As a student at Florida State University, Swain-Bates avoided majoring in English or creative writing. “I think there is a bias toward getting degrees like that. You don’t know if you will be able to get a job,” she said.
She loved science but she wasn’t so great at math and she realized she needed to find something that meshed with her natural abilities. One day she spotted a flyer about careers in international affairs and it sounded like something she would enjoy.
A month after she graduated, she moved to France to teach English. While there she applied for a job at the Defense Intelligence Agency in D.C. where she stayed for two years before returning to school for a master’s degree in the same field.
When a recruiter from the Central Intelligence Agency came to campus, Swain-Bates raced over with her resume in hand. She got the job as a foreign media analyst, a dream job for her, but after a stint in Germany and on the eve of her return to D.C., Swain-Bates decided it was time for a change.
“I woke up one day and I didn’t want to return to D.C.,” she said. “I wanted to start a publishing company and write children’s books.” She resigned and moved home to Atlanta where she scored a job with the state and began working on her books.
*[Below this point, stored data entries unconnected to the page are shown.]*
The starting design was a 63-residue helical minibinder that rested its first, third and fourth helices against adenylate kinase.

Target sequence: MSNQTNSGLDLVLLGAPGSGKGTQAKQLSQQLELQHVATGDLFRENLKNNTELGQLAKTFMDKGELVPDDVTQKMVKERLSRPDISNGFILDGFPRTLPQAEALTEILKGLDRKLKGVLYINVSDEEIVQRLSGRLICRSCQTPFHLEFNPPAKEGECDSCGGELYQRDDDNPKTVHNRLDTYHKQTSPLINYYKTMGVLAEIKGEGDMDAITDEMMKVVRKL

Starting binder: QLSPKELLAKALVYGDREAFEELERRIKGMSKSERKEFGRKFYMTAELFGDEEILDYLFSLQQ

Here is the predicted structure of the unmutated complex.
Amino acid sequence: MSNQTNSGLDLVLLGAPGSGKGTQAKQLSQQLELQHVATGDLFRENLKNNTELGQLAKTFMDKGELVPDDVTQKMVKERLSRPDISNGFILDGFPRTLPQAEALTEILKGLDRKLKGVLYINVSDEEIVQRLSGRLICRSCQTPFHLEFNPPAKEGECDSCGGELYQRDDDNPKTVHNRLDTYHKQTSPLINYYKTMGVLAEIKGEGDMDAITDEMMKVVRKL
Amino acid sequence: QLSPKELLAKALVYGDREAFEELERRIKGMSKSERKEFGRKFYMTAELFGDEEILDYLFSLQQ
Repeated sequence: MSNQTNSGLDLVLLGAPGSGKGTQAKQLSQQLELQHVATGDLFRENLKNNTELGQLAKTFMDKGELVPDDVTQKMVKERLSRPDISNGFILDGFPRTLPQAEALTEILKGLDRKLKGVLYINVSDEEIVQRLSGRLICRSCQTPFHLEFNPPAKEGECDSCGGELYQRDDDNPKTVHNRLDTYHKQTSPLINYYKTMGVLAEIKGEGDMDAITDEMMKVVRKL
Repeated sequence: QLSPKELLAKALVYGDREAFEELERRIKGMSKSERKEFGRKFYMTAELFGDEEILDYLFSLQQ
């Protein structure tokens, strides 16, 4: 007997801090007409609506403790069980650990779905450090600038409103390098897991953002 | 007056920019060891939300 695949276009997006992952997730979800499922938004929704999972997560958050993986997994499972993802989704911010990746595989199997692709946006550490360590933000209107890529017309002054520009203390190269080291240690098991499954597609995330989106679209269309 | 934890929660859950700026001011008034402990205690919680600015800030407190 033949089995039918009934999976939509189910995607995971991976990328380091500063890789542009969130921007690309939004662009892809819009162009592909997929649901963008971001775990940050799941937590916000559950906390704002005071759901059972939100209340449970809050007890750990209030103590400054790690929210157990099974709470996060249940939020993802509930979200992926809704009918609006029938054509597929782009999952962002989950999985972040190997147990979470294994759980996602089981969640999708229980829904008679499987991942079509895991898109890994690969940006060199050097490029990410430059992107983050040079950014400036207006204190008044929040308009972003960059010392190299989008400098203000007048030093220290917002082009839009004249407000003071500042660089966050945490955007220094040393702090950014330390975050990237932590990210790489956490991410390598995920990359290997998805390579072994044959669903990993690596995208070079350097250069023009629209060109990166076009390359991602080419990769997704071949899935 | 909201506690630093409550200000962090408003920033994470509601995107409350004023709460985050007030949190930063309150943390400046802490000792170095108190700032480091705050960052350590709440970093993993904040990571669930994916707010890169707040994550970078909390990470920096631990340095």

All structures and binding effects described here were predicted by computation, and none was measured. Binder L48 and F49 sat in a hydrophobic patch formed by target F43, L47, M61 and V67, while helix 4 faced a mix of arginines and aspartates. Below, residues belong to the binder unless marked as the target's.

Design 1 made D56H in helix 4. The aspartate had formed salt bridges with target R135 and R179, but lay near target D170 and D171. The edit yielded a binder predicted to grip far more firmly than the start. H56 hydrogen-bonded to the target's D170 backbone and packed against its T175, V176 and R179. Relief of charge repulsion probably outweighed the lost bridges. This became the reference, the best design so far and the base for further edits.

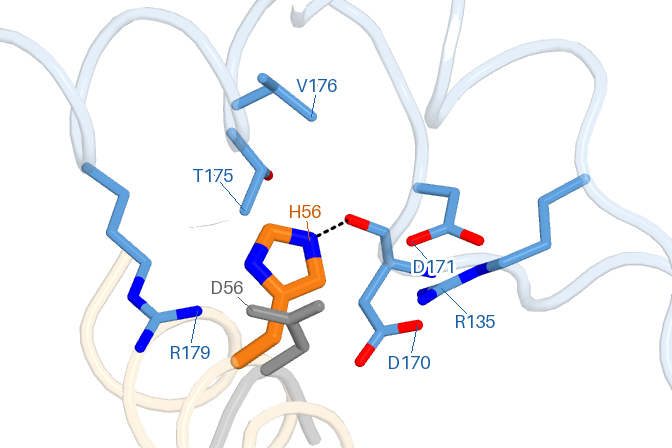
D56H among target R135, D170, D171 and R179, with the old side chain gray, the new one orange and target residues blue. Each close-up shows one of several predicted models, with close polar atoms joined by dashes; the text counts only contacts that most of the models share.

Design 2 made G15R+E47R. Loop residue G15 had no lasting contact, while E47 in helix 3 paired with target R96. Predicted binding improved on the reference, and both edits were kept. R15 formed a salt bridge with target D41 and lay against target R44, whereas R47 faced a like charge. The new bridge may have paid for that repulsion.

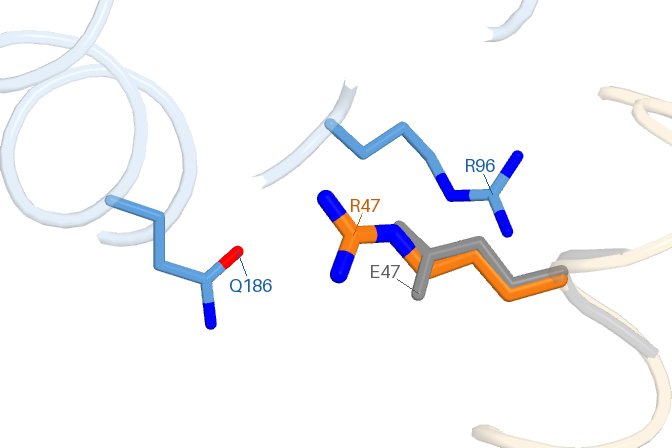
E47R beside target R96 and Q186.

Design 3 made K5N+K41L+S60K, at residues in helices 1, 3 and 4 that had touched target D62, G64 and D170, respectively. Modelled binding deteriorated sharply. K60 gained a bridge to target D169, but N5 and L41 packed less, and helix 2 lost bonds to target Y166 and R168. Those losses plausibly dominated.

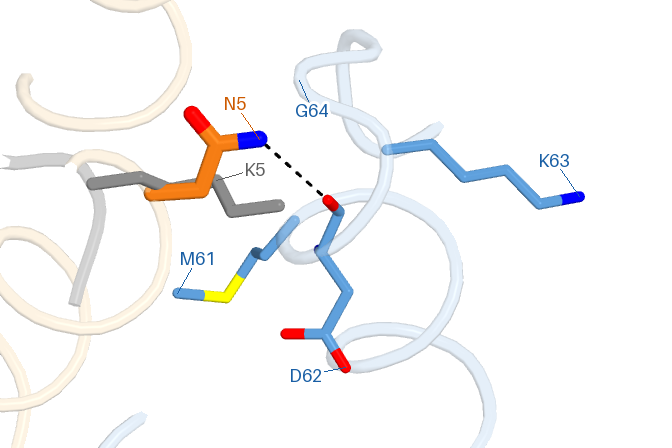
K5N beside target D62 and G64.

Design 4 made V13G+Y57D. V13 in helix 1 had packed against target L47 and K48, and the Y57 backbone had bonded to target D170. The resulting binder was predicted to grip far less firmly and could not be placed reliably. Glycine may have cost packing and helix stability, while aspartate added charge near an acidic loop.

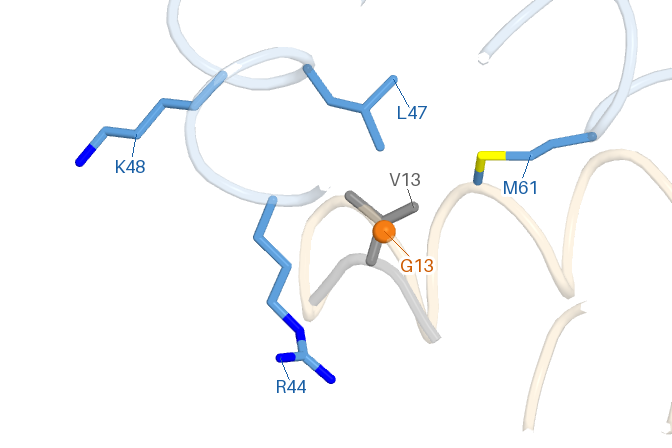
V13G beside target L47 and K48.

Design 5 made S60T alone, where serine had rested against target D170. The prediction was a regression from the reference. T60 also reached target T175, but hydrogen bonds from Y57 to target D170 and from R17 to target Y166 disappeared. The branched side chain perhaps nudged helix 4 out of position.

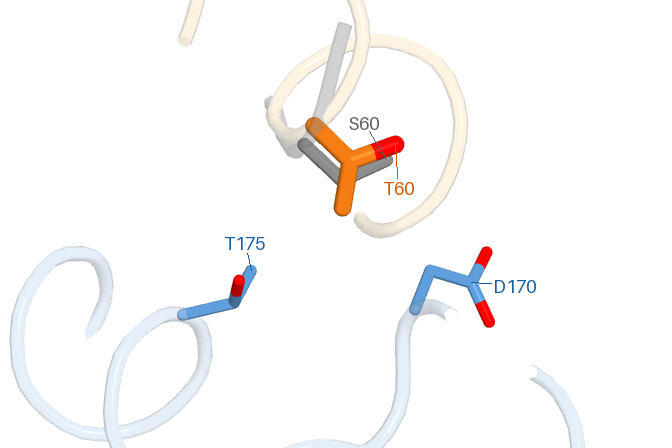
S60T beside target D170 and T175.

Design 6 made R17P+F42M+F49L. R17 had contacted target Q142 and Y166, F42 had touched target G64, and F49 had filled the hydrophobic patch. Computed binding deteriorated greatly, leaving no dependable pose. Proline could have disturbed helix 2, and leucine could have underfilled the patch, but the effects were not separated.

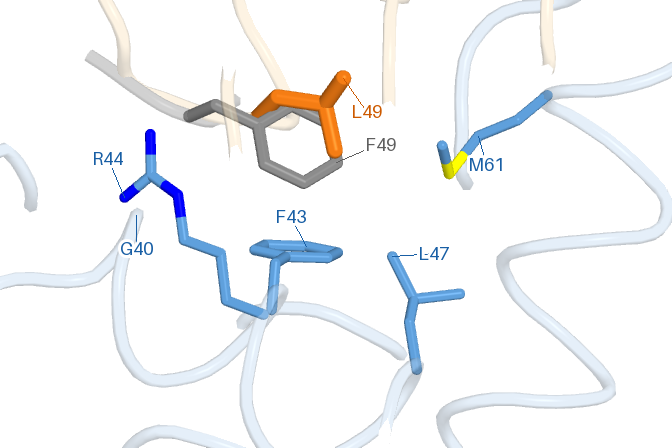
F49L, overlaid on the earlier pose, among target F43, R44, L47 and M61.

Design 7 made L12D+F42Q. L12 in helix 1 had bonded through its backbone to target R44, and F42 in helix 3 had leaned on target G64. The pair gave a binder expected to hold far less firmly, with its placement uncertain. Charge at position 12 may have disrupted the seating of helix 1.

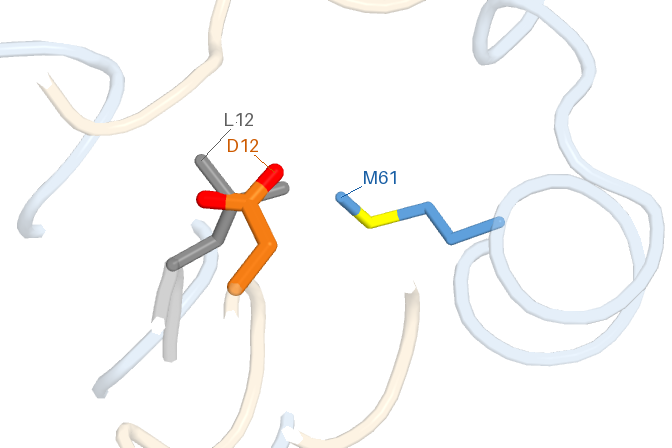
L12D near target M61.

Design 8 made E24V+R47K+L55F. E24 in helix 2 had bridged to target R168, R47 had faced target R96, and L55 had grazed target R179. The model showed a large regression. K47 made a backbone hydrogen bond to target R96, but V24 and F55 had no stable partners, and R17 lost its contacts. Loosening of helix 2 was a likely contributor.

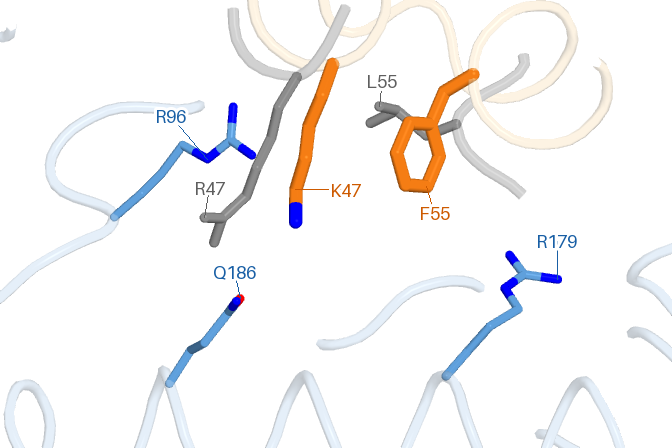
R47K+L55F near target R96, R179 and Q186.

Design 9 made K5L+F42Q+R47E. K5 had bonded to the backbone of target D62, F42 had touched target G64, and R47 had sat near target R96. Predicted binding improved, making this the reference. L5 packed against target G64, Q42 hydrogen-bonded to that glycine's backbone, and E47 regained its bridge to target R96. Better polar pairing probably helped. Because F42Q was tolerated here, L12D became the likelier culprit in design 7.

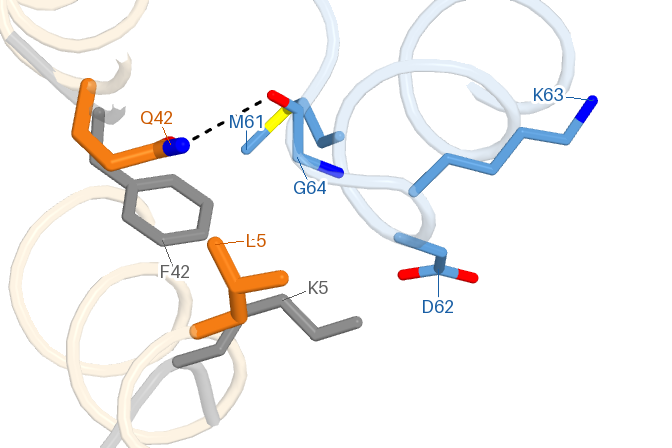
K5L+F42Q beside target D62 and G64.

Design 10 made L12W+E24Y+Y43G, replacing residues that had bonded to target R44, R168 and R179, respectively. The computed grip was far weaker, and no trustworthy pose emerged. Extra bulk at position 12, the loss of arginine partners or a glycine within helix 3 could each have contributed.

“I would get up and go to work from nine-to-five. I would get home, eat dinner and it was back to work. I would quite literally be working at home from about 9 or 10 p.m. to 4 or 5 a.m., then I would start all over again,” she said.
She also had to figure out how to publish her books. She knew she didn’t want to go the traditional route but she also didn’t know anyone who was making a full-time salary as a self-published author.
She learned about Amazon KDP which didn’t require a huge outlay of money and would publish her books on demand. Though she had no idea how her work would be received, she felt it was important. That year, she published six books with “Big Hair, Don’t Care,” -- a rhyming picture book -- earning top ratings on Amazon.
“Around that time so many little black girls in school were being suspended or getting in trouble for wearing their natural hair to school the way it grows out of their heads. I wanted to create a book that would showcase a little girl with huge hair who takes pride in her hair and in her appearance,” Swain-Bates said.
Readers began sharing how much of an impact the book had on the self-esteem of their daughters or young girls they knew. Soon, Swain-Bates was being asked to make appearances at schools and events nationwide. It was the kind of impact she never had working for the federal government.
There are now quite a few books that are written specifically for children of color, and Swain-Bates hopes they keep coming.
“The thing that is important to me is that I am really committed to filling the diversity gap in children’s literature and I encourage any other aspiring authors that want to do the same to just do it,” she said.